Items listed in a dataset
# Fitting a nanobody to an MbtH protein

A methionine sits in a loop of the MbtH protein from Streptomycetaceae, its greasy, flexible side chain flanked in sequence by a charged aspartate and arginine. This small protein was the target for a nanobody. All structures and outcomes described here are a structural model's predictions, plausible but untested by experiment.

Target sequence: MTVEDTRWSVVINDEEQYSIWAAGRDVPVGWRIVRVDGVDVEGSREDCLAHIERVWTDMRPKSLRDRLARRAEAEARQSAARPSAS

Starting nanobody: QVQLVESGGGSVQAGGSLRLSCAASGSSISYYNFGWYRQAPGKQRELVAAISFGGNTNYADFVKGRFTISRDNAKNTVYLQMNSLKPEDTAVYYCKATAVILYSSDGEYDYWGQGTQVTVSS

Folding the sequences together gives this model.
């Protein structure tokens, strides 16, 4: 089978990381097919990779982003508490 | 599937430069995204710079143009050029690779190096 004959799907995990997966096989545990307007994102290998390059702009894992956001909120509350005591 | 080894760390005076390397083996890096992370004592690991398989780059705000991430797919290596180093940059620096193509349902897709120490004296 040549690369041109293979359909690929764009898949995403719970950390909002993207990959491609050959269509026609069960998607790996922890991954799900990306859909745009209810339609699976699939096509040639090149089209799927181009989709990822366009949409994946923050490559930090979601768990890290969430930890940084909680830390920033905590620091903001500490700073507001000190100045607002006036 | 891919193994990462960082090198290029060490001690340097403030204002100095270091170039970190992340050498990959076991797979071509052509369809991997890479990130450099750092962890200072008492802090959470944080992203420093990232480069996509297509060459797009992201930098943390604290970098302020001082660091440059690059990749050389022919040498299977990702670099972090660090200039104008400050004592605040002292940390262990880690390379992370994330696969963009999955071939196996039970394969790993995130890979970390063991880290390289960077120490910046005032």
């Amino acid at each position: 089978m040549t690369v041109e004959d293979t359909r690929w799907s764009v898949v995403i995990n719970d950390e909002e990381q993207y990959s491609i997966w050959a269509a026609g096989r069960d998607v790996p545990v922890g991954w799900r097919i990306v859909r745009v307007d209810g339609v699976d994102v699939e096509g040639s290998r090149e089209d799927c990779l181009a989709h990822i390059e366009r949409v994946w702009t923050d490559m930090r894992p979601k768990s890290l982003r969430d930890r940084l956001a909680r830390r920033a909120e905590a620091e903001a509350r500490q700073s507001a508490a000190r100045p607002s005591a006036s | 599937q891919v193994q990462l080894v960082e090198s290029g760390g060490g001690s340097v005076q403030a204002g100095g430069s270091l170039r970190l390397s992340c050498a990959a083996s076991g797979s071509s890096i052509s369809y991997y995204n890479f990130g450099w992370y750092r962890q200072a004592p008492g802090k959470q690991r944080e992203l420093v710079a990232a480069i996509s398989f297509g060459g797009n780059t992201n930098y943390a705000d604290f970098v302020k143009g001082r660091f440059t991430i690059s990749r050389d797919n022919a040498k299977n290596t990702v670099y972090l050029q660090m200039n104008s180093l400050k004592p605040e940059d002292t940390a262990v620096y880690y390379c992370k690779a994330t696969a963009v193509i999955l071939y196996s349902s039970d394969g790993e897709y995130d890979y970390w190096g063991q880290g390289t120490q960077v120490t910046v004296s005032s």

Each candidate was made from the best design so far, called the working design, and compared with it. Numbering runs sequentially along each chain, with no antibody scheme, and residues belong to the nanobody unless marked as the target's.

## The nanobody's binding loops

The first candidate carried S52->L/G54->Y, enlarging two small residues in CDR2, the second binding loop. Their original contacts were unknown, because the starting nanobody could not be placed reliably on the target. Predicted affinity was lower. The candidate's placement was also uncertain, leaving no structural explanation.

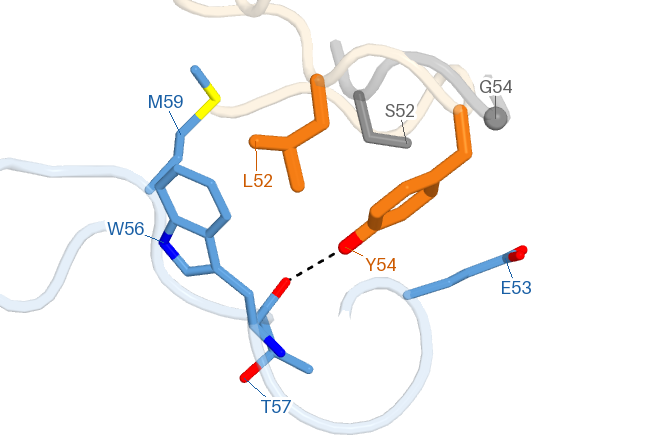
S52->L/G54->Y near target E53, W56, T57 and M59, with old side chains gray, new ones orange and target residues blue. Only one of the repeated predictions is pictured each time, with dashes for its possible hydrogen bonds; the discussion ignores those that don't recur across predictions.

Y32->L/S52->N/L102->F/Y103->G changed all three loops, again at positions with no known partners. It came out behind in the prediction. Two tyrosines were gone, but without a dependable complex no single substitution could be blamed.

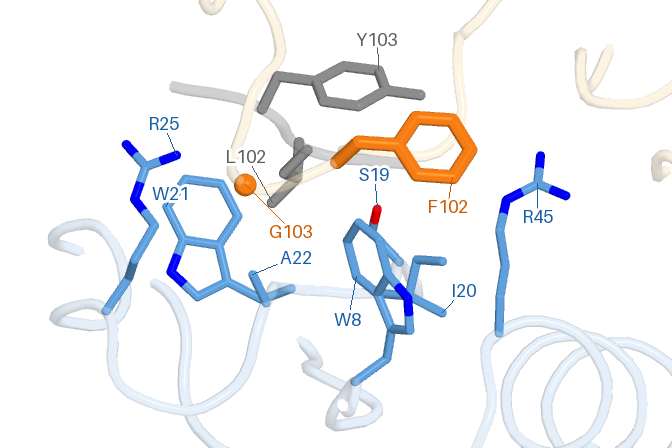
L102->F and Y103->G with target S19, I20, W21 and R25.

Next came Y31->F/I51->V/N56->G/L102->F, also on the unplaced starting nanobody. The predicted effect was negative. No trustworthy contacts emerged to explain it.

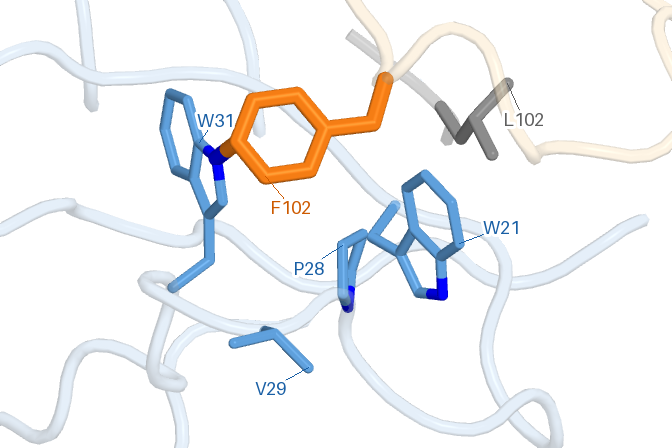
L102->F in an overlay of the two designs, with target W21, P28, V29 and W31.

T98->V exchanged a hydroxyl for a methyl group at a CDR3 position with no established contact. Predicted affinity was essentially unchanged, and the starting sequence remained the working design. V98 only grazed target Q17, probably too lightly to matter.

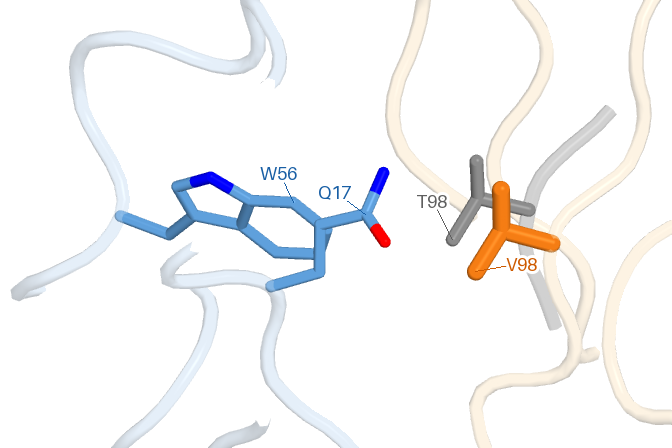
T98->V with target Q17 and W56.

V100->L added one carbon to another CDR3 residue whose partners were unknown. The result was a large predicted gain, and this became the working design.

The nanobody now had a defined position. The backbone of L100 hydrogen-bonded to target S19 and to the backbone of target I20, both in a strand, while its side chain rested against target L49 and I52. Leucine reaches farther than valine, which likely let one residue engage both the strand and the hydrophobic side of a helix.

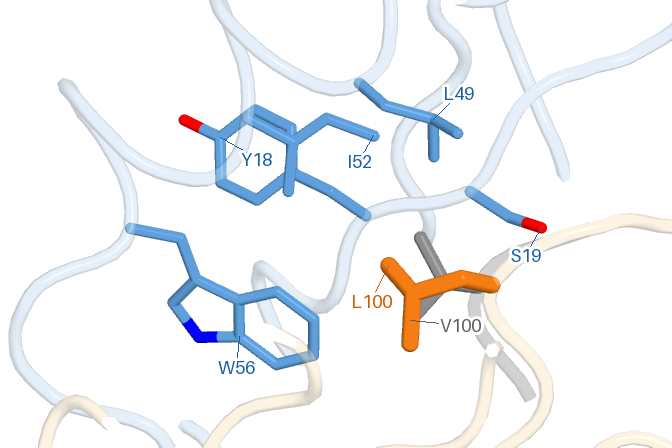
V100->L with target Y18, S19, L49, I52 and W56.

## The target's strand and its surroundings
--
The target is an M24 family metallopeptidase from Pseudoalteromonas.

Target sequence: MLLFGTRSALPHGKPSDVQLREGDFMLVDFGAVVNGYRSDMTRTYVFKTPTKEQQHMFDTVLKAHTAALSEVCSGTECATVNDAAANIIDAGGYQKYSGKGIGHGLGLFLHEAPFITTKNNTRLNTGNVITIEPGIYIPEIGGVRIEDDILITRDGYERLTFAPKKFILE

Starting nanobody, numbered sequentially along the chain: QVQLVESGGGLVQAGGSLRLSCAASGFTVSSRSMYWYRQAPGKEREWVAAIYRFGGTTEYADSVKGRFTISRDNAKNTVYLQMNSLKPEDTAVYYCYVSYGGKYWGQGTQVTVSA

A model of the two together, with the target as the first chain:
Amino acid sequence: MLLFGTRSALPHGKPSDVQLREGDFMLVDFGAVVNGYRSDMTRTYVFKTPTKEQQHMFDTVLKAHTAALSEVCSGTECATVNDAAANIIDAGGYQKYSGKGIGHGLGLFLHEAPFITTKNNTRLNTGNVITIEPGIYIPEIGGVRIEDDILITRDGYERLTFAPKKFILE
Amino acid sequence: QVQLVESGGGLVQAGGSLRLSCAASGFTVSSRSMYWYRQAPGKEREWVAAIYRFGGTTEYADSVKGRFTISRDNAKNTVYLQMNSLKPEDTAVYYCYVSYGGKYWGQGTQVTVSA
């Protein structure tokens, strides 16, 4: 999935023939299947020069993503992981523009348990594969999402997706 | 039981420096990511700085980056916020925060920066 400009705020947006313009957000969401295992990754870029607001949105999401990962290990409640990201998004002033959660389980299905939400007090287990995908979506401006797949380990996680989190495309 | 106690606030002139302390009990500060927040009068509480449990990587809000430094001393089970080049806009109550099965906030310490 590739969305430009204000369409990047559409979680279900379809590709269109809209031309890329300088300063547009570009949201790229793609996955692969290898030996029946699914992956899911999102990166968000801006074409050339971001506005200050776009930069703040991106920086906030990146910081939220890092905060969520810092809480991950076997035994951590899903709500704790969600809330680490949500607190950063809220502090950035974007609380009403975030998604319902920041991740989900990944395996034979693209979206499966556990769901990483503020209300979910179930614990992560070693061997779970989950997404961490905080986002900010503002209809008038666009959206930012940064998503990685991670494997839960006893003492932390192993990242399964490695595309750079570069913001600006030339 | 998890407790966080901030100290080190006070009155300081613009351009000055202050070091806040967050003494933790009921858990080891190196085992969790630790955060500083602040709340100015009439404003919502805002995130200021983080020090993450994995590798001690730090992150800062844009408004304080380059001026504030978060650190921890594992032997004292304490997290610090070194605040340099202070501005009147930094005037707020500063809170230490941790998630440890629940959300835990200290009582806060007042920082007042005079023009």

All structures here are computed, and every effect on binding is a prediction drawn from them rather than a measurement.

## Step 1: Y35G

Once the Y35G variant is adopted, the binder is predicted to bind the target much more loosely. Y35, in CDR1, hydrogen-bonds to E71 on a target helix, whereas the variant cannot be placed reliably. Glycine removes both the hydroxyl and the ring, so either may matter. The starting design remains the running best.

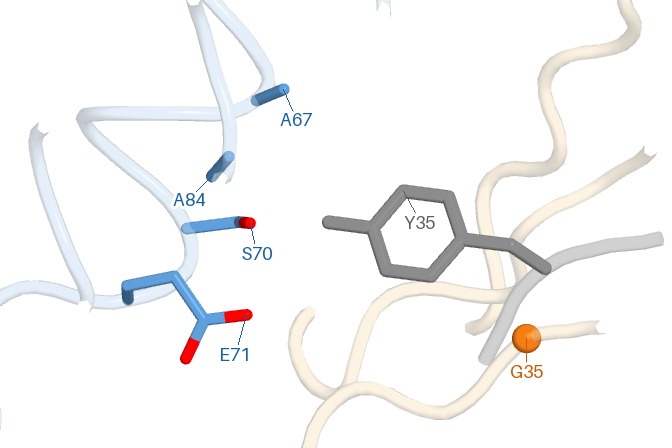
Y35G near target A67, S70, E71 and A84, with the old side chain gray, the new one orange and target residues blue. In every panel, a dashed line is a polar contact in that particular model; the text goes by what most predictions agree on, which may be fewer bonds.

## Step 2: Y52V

ASSIGNED TASK: Would you output the lines above from the line holding "L102->F and Y103->G" up to and including the line holding "T98->V with target Q17 and W56.", exactly and only those, with no pictures?

SOLUTION TO THE PROBLEM:
L102->F and Y103->G with target S19, I20, W21 and R25.

Next came Y31->F/I51->V/N56->G/L102->F, also on the unplaced starting nanobody. The predicted effect was negative. No trustworthy contacts emerged to explain it.

L102->F in an overlay of the two designs, with target W21, P28, V29 and W31.

T98->V exchanged a hydroxyl for a methyl group at a CDR3 position with no established contact. Predicted affinity was essentially unchanged, and the starting sequence remained the working design. V98 only grazed target Q17, probably too lightly to matter.

T98->V with target Q17 and W56.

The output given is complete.